## Work task
Repeat the stretch of entries below from the line with "The target sequence" through the line with "The predicted pose". Include both ends and add nothing.

## Material for this task
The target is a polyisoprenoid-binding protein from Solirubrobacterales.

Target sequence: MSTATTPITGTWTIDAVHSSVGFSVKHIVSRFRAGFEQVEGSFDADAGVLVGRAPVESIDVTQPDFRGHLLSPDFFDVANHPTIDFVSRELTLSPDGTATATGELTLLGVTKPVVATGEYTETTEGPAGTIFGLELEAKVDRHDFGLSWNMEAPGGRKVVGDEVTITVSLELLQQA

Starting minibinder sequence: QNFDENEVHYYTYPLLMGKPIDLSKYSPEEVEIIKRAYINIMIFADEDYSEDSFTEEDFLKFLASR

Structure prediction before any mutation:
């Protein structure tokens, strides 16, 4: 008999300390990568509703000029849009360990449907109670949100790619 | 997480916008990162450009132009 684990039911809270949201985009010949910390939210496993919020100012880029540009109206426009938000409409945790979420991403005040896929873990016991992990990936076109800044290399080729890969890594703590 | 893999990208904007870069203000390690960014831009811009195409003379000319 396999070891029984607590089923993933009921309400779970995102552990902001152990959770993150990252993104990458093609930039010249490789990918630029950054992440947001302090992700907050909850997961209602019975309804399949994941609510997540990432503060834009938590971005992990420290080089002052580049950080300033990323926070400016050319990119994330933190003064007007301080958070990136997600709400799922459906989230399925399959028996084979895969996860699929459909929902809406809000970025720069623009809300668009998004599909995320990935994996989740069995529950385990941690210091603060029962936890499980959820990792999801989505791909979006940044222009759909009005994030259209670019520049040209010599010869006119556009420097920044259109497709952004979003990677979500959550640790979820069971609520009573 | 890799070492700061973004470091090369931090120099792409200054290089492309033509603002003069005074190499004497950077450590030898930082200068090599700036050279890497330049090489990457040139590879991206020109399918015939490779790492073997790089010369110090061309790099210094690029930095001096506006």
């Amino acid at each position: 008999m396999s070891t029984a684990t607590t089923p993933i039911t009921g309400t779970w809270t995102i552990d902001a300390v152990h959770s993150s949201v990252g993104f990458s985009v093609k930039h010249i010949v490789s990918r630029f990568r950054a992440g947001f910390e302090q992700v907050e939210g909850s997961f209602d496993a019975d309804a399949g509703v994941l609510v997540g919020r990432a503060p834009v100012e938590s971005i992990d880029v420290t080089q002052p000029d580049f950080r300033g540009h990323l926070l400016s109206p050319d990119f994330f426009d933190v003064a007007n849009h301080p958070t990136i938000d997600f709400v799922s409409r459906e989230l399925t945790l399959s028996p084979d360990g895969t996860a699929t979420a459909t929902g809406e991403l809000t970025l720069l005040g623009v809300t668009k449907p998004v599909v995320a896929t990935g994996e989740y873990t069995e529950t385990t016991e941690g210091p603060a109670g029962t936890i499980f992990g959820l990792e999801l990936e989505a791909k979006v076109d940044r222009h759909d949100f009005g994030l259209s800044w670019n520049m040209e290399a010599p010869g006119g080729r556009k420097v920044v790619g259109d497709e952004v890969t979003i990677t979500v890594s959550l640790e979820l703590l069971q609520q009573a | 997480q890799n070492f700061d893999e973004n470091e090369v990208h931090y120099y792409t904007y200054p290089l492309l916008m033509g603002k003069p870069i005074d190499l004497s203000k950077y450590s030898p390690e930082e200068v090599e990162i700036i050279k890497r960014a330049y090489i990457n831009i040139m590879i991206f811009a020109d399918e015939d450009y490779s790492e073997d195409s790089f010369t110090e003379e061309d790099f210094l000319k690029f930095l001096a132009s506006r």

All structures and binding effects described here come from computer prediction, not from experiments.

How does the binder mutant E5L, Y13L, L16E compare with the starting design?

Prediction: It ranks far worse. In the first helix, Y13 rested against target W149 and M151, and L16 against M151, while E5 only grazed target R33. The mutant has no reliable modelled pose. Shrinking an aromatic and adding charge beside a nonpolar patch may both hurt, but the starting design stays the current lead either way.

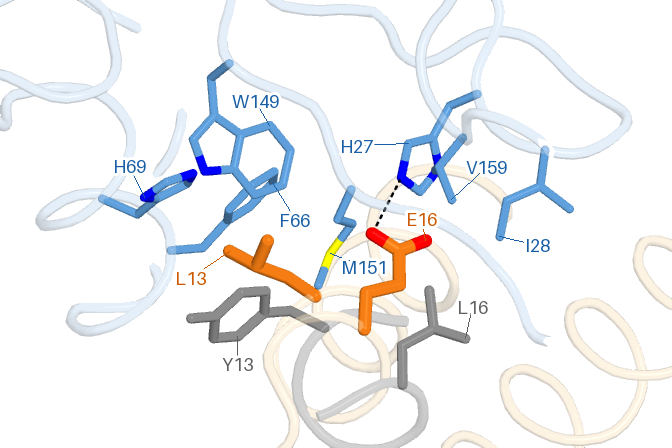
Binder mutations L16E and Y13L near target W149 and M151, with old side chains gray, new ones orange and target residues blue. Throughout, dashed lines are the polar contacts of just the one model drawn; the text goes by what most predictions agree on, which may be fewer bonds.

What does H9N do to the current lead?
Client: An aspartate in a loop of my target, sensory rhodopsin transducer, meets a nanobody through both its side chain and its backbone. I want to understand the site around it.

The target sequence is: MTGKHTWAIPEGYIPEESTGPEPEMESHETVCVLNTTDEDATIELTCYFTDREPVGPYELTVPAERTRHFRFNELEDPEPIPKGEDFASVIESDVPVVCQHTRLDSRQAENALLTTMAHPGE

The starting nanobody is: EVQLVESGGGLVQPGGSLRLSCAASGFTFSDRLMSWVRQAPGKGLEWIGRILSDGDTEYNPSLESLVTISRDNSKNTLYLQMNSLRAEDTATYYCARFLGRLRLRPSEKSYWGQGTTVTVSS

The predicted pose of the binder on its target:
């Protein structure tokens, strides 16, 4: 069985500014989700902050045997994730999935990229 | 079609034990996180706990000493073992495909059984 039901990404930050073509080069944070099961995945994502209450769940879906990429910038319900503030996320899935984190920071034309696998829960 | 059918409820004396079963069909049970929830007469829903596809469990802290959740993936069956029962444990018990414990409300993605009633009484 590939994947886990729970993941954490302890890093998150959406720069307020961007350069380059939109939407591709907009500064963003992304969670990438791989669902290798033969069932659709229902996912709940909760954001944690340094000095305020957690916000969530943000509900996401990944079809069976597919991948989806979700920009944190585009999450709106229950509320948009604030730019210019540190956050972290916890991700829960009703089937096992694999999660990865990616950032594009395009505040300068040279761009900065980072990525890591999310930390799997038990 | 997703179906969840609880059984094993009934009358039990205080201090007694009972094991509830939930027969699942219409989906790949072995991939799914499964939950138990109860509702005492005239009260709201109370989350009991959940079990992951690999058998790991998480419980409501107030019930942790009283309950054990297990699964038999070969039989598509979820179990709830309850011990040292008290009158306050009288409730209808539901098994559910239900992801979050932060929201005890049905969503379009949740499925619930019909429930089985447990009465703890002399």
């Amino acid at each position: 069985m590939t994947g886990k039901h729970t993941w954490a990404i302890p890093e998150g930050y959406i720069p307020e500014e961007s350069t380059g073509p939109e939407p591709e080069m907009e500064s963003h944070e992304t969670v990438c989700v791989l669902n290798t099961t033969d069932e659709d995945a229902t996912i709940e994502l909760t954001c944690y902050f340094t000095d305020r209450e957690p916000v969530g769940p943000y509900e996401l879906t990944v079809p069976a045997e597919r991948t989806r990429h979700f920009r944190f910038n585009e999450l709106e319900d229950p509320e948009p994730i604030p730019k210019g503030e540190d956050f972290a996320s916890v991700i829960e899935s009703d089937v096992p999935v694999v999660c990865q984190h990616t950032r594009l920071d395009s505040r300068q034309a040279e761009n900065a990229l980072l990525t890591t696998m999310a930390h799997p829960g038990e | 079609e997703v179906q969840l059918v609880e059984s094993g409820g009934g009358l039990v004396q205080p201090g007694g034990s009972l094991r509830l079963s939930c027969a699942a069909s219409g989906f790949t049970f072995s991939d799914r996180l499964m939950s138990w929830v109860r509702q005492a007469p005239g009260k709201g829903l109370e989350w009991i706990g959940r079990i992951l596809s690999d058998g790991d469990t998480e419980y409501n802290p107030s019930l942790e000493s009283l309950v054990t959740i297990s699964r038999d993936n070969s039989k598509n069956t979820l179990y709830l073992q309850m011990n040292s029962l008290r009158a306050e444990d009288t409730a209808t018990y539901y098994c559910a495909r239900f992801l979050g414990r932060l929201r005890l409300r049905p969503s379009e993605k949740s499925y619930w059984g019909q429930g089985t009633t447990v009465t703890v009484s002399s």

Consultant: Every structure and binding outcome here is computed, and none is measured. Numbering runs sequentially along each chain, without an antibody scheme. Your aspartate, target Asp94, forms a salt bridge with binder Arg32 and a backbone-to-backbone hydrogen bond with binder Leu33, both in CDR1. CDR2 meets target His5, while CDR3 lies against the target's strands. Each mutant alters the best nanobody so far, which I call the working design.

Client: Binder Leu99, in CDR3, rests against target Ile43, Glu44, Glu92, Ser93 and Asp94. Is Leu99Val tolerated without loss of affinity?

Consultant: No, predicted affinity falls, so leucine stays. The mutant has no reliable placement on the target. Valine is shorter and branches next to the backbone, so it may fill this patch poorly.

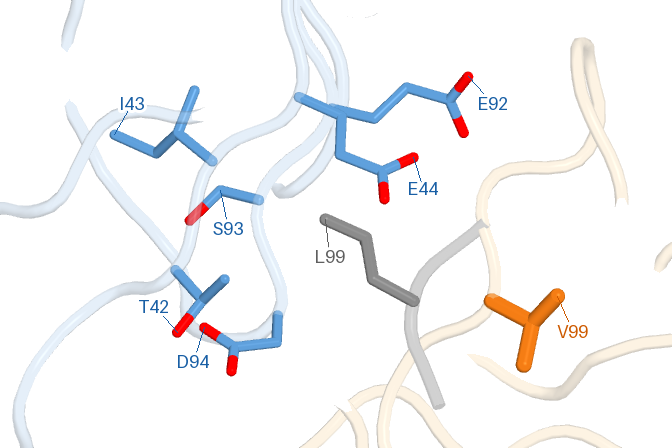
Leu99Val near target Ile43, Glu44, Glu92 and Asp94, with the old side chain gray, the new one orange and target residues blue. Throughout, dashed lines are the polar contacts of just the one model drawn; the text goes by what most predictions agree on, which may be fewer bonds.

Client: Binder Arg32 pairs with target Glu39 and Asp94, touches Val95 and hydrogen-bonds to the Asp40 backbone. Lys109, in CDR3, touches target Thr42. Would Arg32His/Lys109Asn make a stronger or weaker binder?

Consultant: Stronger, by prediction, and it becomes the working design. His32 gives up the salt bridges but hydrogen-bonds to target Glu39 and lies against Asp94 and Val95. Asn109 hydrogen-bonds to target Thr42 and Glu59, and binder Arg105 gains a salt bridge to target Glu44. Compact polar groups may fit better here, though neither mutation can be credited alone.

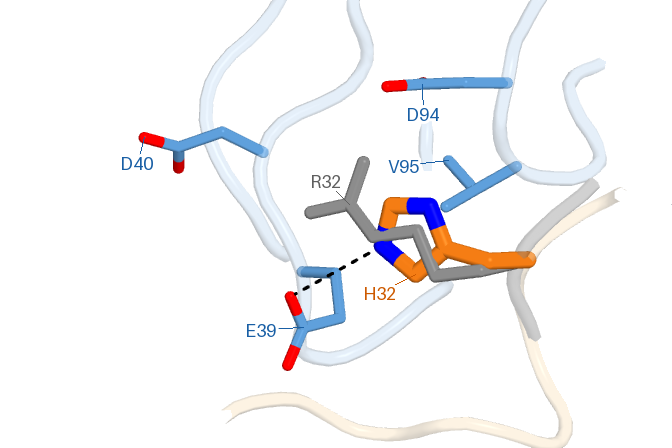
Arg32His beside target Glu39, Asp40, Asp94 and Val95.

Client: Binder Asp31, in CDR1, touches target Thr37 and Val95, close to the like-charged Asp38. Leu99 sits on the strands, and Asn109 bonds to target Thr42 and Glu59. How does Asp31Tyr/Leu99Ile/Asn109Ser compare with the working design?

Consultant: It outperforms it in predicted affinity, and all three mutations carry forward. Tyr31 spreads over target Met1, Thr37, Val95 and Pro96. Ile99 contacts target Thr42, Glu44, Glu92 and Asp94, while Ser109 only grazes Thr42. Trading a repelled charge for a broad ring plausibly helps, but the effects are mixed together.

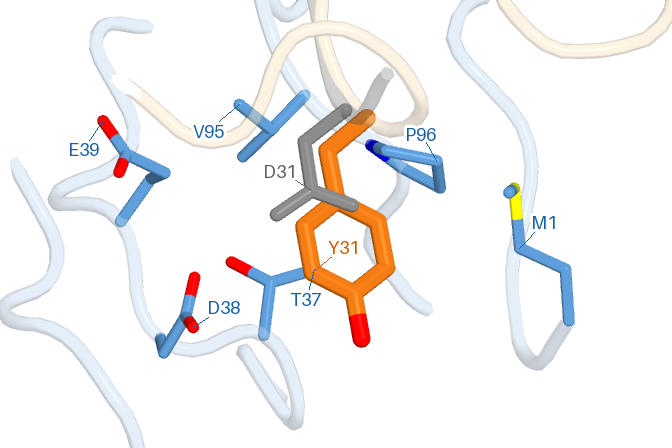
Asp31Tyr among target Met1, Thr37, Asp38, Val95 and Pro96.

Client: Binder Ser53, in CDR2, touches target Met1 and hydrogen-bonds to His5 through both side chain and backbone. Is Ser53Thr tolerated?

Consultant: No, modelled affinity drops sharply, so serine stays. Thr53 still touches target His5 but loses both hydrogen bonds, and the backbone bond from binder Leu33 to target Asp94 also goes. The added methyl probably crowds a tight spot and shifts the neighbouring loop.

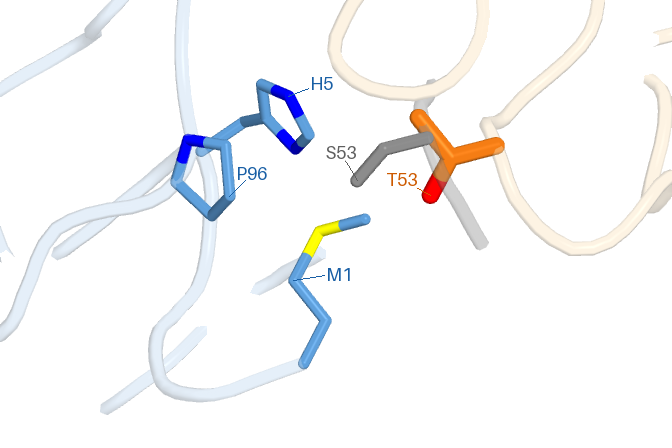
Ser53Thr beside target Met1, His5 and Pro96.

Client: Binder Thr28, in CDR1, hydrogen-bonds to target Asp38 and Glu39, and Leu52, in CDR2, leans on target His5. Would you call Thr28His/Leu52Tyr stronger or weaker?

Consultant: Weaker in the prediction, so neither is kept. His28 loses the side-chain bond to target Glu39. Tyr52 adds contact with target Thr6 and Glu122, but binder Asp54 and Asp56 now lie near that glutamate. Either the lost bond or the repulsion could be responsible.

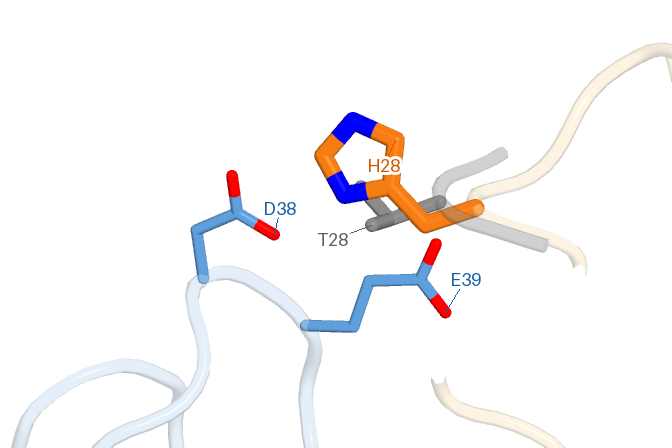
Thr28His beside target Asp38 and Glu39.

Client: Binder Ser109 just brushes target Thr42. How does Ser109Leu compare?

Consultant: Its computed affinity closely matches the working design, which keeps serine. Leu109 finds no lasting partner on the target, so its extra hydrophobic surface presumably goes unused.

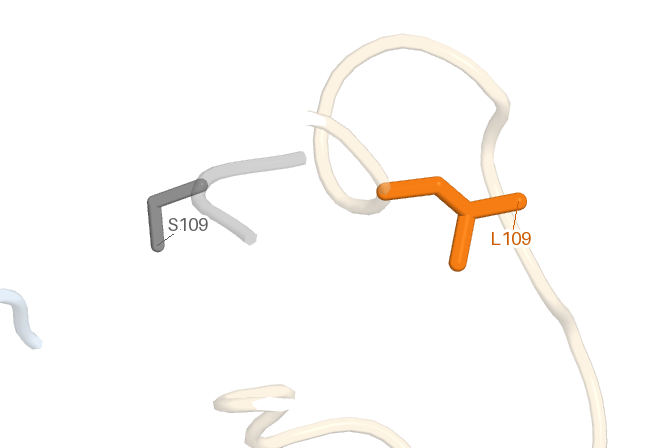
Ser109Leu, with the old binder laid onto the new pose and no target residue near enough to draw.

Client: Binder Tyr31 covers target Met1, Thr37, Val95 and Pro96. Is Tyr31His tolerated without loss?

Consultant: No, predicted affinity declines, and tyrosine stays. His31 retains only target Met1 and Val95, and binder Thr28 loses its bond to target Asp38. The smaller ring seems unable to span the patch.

## Your response
The target sequence is: MTGKHTWAIPEGYIPEESTGPEPEMESHETVCVLNTTDEDATIELTCYFTDREPVGPYELTVPAERTRHFRFNELEDPEPIPKGEDFASVIESDVPVVCQHTRLDSRQAENALLTTMAHPGE

The starting nanobody is: EVQLVESGGGLVQPGGSLRLSCAASGFTFSDRLMSWVRQAPGKGLEWIGRILSDGDTEYNPSLESLVTISRDNSKNTLYLQMNSLRAEDTATYYCARFLGRLRLRPSEKSYWGQGTTVTVSS

The predicted pose of the binder on its target:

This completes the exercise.